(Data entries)

···

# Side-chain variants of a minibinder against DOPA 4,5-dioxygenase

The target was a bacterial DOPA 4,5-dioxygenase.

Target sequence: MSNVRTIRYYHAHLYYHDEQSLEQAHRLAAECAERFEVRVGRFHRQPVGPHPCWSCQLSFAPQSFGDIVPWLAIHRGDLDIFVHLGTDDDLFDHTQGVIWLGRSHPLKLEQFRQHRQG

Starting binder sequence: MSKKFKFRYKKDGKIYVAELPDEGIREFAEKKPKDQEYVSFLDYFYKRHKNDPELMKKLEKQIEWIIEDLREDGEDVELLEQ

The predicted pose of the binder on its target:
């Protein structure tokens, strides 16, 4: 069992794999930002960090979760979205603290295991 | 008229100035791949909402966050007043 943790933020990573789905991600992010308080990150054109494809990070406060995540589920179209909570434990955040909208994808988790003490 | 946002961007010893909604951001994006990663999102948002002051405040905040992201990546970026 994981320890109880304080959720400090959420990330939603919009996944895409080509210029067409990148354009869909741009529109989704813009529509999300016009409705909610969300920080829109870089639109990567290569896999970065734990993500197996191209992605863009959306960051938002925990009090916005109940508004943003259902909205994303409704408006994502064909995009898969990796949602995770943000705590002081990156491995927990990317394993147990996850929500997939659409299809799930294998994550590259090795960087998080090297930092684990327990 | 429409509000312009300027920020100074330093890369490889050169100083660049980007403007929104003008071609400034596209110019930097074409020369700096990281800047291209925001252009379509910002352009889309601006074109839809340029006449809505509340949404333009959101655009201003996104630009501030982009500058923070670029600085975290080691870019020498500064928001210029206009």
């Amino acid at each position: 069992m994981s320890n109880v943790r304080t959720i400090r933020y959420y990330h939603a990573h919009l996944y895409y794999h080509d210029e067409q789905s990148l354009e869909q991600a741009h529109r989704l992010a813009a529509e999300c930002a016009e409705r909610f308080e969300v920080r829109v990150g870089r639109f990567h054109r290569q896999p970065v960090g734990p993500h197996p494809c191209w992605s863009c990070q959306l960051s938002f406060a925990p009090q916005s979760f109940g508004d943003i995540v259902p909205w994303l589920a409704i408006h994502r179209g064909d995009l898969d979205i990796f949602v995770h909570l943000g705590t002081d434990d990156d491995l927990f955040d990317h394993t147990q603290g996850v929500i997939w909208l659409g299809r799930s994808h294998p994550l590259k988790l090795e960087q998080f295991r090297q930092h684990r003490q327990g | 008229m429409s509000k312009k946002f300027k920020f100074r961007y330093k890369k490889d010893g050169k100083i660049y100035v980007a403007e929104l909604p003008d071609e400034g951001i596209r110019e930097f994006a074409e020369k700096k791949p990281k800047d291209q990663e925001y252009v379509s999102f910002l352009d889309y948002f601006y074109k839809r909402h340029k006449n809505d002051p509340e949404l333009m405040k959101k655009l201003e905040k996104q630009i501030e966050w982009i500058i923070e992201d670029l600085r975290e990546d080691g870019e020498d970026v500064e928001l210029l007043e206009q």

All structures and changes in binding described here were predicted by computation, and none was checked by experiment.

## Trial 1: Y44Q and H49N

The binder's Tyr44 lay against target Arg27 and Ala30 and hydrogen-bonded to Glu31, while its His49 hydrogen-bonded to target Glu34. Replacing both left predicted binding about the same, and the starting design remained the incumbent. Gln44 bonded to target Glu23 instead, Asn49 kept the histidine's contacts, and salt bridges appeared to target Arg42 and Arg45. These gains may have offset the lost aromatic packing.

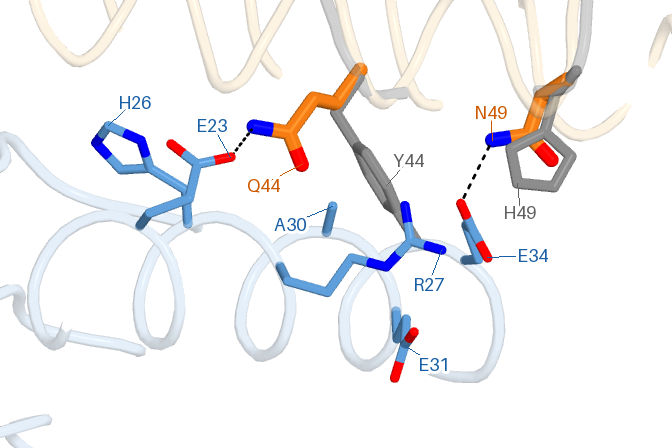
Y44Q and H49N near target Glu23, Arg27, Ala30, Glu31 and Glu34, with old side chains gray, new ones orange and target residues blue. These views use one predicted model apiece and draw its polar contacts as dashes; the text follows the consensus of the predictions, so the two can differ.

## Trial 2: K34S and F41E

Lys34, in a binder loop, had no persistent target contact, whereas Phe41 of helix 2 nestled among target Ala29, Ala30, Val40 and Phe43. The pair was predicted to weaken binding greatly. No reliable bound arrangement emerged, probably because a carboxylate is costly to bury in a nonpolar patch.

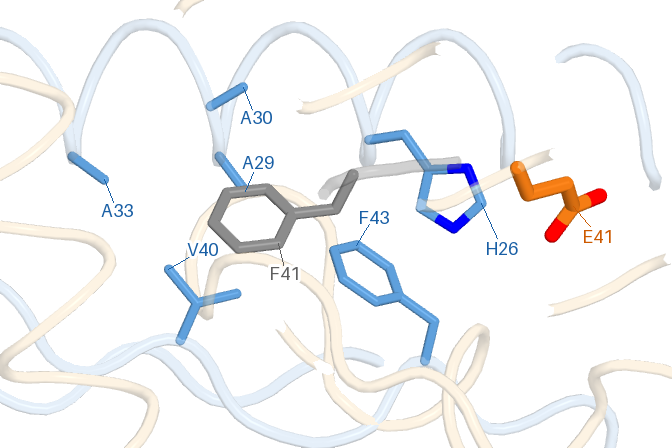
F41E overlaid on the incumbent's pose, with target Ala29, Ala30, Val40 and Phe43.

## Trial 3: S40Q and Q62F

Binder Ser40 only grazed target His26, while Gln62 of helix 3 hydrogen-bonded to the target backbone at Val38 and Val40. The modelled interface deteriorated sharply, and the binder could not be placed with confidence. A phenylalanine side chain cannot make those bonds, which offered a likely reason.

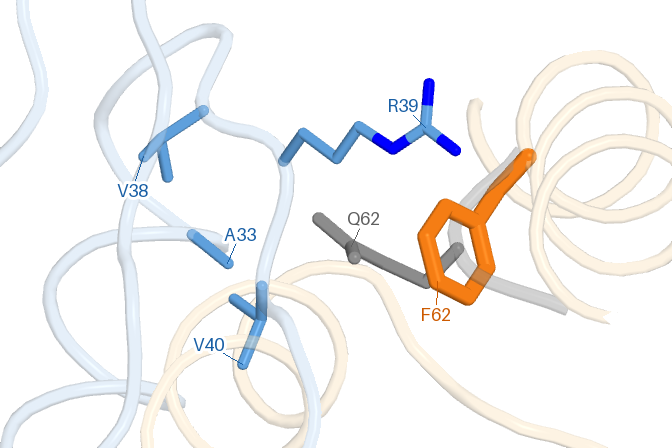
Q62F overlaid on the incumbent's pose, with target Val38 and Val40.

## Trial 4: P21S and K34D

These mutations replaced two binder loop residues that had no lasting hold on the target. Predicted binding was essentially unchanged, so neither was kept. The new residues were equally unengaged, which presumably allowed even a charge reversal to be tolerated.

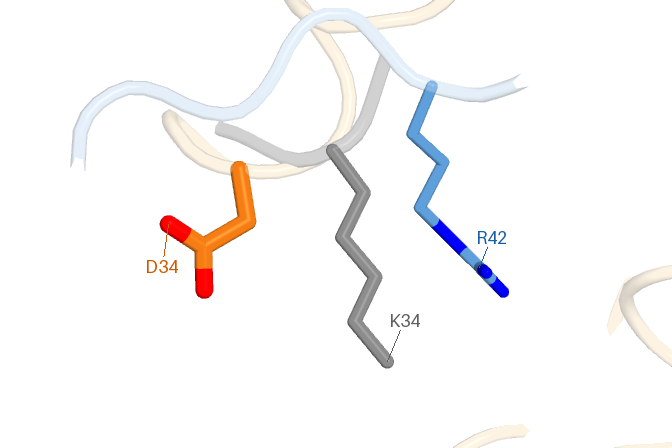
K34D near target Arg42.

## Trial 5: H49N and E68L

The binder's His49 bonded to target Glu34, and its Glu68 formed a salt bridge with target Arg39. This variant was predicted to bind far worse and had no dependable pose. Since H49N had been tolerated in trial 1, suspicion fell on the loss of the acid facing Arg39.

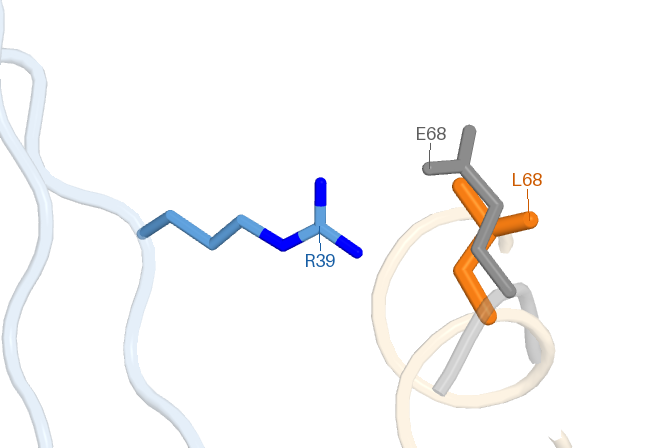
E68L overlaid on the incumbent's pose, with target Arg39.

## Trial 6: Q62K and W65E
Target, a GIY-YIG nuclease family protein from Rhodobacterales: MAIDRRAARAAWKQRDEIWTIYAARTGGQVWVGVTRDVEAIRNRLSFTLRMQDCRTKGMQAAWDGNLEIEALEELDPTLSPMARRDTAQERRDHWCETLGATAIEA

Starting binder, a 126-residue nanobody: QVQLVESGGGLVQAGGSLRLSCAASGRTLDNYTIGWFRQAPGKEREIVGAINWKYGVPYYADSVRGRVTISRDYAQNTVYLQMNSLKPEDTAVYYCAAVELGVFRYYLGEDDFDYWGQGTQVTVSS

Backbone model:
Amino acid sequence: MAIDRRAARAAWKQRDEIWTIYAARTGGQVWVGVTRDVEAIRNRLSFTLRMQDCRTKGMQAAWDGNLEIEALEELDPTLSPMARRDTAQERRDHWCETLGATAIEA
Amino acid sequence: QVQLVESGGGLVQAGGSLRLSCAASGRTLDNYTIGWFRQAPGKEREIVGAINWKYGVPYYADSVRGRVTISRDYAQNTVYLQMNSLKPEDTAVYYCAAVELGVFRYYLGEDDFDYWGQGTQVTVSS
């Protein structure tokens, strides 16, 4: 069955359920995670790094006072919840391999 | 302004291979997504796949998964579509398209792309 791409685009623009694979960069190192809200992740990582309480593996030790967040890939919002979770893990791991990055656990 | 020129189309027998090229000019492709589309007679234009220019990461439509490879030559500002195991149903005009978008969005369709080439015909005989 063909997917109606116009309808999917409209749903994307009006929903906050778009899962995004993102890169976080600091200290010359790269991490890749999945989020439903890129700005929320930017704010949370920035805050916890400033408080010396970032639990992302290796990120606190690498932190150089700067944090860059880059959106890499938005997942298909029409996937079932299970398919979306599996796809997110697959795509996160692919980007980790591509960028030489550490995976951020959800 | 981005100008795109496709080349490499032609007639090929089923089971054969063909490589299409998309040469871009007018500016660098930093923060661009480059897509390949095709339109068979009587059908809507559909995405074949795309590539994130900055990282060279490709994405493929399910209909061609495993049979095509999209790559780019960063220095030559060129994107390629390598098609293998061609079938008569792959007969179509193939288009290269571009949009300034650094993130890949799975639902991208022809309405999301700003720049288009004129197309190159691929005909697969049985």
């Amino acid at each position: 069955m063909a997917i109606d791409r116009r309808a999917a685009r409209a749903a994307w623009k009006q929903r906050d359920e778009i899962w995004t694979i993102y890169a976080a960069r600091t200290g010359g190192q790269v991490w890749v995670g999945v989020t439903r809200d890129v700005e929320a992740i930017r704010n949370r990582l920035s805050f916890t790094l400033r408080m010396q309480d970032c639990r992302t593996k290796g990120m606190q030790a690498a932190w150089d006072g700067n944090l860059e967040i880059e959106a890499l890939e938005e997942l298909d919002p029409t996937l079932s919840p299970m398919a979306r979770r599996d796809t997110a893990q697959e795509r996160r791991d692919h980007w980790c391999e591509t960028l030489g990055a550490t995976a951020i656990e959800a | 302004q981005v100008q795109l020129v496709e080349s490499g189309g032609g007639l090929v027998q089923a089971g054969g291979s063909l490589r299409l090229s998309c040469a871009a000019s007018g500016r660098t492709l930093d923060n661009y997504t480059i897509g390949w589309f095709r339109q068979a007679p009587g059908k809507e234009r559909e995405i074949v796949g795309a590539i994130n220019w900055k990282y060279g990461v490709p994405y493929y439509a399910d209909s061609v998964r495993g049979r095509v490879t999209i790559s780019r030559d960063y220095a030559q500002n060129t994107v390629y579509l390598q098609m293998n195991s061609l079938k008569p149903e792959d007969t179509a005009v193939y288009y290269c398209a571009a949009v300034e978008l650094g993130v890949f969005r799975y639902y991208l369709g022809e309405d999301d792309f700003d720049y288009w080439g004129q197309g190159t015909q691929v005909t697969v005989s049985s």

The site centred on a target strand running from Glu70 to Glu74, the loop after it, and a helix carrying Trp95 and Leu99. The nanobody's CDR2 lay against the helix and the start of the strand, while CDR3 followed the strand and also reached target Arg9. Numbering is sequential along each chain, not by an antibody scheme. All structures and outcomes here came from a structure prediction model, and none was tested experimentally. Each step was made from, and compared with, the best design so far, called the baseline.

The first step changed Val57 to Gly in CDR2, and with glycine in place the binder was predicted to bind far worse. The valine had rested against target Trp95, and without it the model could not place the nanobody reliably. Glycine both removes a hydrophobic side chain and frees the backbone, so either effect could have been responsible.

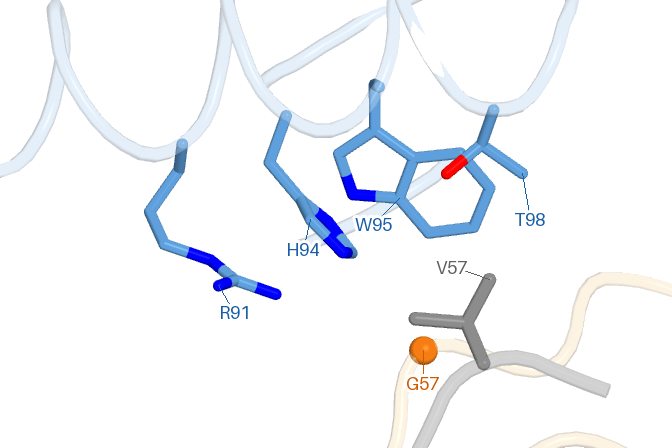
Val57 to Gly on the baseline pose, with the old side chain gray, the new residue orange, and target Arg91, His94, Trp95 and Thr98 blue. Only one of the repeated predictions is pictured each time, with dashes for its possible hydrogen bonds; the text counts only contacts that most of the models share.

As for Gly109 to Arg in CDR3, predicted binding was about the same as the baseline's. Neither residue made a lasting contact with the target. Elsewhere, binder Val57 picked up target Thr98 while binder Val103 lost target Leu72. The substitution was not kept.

···

WHAT IS BEING ASKED: Retype, exactly as written, each line from the one that has "Val57 to Gly on" to the bottom of the entries above, and include both of those lines.

RESPONSE BELOW:
Val57 to Gly on the baseline pose, with the old side chain gray, the new residue orange, and target Arg91, His94, Trp95 and Thr98 blue. Only one of the repeated predictions is pictured each time, with dashes for its possible hydrogen bonds; the text counts only contacts that most of the models share.

As for Gly109 to Arg in CDR3, predicted binding was about the same as the baseline's. Neither residue made a lasting contact with the target. Elsewhere, binder Val57 picked up target Thr98 while binder Val103 lost target Leu72. The substitution was not kept.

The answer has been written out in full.